* **Your objective**
Give each record below again, without a single difference.

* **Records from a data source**
• • •
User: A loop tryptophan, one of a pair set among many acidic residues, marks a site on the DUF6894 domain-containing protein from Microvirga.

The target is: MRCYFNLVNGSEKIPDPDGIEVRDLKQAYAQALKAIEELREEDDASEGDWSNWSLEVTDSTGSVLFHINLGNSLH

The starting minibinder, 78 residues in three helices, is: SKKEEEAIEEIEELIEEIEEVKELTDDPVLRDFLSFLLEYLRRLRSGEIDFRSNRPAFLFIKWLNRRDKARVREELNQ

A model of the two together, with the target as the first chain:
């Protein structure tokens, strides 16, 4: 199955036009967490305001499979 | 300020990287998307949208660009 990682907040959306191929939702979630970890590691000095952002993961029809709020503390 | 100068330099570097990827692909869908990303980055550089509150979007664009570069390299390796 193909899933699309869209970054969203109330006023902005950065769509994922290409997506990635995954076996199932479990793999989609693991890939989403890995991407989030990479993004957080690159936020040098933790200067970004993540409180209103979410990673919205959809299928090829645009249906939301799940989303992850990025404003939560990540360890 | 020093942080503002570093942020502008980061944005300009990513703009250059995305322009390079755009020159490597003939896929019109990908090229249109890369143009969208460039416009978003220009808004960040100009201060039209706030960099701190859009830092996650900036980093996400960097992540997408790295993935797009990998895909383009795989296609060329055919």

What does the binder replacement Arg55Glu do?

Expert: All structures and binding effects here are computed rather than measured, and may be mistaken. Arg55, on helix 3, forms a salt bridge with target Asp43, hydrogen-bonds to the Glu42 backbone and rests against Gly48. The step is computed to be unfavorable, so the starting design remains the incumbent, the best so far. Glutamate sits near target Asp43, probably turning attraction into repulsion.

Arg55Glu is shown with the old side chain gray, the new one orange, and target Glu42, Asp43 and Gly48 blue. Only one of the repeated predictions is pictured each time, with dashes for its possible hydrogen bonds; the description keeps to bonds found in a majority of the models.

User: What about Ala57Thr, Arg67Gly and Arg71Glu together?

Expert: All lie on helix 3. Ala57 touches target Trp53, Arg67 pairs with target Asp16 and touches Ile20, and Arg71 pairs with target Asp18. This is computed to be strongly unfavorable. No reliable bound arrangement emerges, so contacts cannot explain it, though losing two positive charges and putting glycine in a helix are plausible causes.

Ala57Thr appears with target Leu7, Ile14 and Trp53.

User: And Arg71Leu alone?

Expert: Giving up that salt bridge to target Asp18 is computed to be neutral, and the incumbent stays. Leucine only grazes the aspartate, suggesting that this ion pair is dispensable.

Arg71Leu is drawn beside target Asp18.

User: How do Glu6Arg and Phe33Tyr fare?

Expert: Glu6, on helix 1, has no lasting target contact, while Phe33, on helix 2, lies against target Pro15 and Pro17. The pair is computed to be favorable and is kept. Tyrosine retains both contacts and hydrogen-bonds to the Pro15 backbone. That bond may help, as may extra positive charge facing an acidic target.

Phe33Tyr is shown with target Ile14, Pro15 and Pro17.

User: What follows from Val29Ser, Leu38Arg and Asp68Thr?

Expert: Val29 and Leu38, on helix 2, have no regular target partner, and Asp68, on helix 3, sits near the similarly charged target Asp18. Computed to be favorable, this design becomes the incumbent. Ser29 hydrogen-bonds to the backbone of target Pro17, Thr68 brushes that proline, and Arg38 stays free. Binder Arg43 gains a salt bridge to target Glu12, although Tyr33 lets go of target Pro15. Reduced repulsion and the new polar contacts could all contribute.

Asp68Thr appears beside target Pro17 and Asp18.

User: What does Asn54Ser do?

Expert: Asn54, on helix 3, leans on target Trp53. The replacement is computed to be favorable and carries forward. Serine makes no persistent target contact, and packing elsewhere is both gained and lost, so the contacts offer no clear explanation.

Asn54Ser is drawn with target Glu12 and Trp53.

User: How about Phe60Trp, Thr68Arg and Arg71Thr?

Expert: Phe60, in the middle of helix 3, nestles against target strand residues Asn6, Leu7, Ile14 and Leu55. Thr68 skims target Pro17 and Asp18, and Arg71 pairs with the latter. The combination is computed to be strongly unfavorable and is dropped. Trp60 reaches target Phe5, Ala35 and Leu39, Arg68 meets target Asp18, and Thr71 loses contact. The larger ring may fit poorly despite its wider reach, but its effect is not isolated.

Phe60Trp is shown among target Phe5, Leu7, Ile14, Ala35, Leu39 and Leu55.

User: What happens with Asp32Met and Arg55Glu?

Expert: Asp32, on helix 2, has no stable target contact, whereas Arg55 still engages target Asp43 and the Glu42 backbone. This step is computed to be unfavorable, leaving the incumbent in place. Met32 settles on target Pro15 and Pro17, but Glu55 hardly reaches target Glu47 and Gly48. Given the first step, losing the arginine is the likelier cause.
• • •
* **Exercise response**
User: A loop tryptophan, one of a pair set among many acidic residues, marks a site on the DUF6894 domain-containing protein from Microvirga.

The target is: MRCYFNLVNGSEKIPDPDGIEVRDLKQAYAQALKAIEELREEDDASEGDWSNWSLEVTDSTGSVLFHINLGNSLH

The starting minibinder, 78 residues in three helices, is: SKKEEEAIEEIEELIEEIEEVKELTDDPVLRDFLSFLLEYLRRLRSGEIDFRSNRPAFLFIKWLNRRDKARVREELNQ

A model of the two together, with the target as the first chain:
């Protein structure tokens, strides 16, 4: 199955036009967490305001499979 | 300020990287998307949208660009 990682907040959306191929939702979630970890590691000095952002993961029809709020503390 | 100068330099570097990827692909869908990303980055550089509150979007664009570069390299390796 193909899933699309869209970054969203109330006023902005950065769509994922290409997506990635995954076996199932479990793999989609693991890939989403890995991407989030990479993004957080690159936020040098933790200067970004993540409180209103979410990673919205959809299928090829645009249906939301799940989303992850990025404003939560990540360890 | 020093942080503002570093942020502008980061944005300009990513703009250059995305322009390079755009020159490597003939896929019109990908090229249109890369143009969208460039416009978003220009808004960040100009201060039209706030960099701190859009830092996650900036980093996400960097992540997408790295993935797009990998895909383009795989296609060329055919």

What does the binder replacement Arg55Glu do?

Expert: All structures and binding effects here are computed rather than measured, and may be mistaken. Arg55, on helix 3, forms a salt bridge with target Asp43, hydrogen-bonds to the Glu42 backbone and rests against Gly48. The step is computed to be unfavorable, so the starting design remains the incumbent, the best so far. Glutamate sits near target Asp43, probably turning attraction into repulsion.

Arg55Glu is shown with the old side chain gray, the new one orange, and target Glu42, Asp43 and Gly48 blue. Only one of the repeated predictions is pictured each time, with dashes for its possible hydrogen bonds; the description keeps to bonds found in a majority of the models.

User: What about Ala57Thr, Arg67Gly and Arg71Glu together?

Expert: All lie on helix 3. Ala57 touches target Trp53, Arg67 pairs with target Asp16 and touches Ile20, and Arg71 pairs with target Asp18. This is computed to be strongly unfavorable. No reliable bound arrangement emerges, so contacts cannot explain it, though losing two positive charges and putting glycine in a helix are plausible causes.

Ala57Thr appears with target Leu7, Ile14 and Trp53.

User: And Arg71Leu alone?

Expert: Giving up that salt bridge to target Asp18 is computed to be neutral, and the incumbent stays. Leucine only grazes the aspartate, suggesting that this ion pair is dispensable.

Arg71Leu is drawn beside target Asp18.

User: How do Glu6Arg and Phe33Tyr fare?

Expert: Glu6, on helix 1, has no lasting target contact, while Phe33, on helix 2, lies against target Pro15 and Pro17. The pair is computed to be favorable and is kept. Tyrosine retains both contacts and hydrogen-bonds to the Pro15 backbone. That bond may help, as may extra positive charge facing an acidic target.

Phe33Tyr is shown with target Ile14, Pro15 and Pro17.

User: What follows from Val29Ser, Leu38Arg and Asp68Thr?

Expert: Val29 and Leu38, on helix 2, have no regular target partner, and Asp68, on helix 3, sits near the similarly charged target Asp18. Computed to be favorable, this design becomes the incumbent. Ser29 hydrogen-bonds to the backbone of target Pro17, Thr68 brushes that proline, and Arg38 stays free. Binder Arg43 gains a salt bridge to target Glu12, although Tyr33 lets go of target Pro15. Reduced repulsion and the new polar contacts could all contribute.

Asp68Thr appears beside target Pro17 and Asp18.

User: What does Asn54Ser do?

Expert: Asn54, on helix 3, leans on target Trp53. The replacement is computed to be favorable and carries forward. Serine makes no persistent target contact, and packing elsewhere is both gained and lost, so the contacts offer no clear explanation.

Asn54Ser is drawn with target Glu12 and Trp53.

User: How about Phe60Trp, Thr68Arg and Arg71Thr?

Expert: Phe60, in the middle of helix 3, nestles against target strand residues Asn6, Leu7, Ile14 and Leu55. Thr68 skims target Pro17 and Asp18, and Arg71 pairs with the latter. The combination is computed to be strongly unfavorable and is dropped. Trp60 reaches target Phe5, Ala35 and Leu39, Arg68 meets target Asp18, and Thr71 loses contact. The larger ring may fit poorly despite its wider reach, but its effect is not isolated.

Phe60Trp is shown among target Phe5, Leu7, Ile14, Ala35, Leu39 and Leu55.

User: What happens with Asp32Met and Arg55Glu?

Expert: Asp32, on helix 2, has no stable target contact, whereas Arg55 still engages target Asp43 and the Glu42 backbone. This step is computed to be unfavorable, leaving the incumbent in place. Met32 settles on target Pro15 and Pro17, but Glu55 hardly reaches target Glu47 and Gly48. Given the first step, losing the arginine is the likelier cause.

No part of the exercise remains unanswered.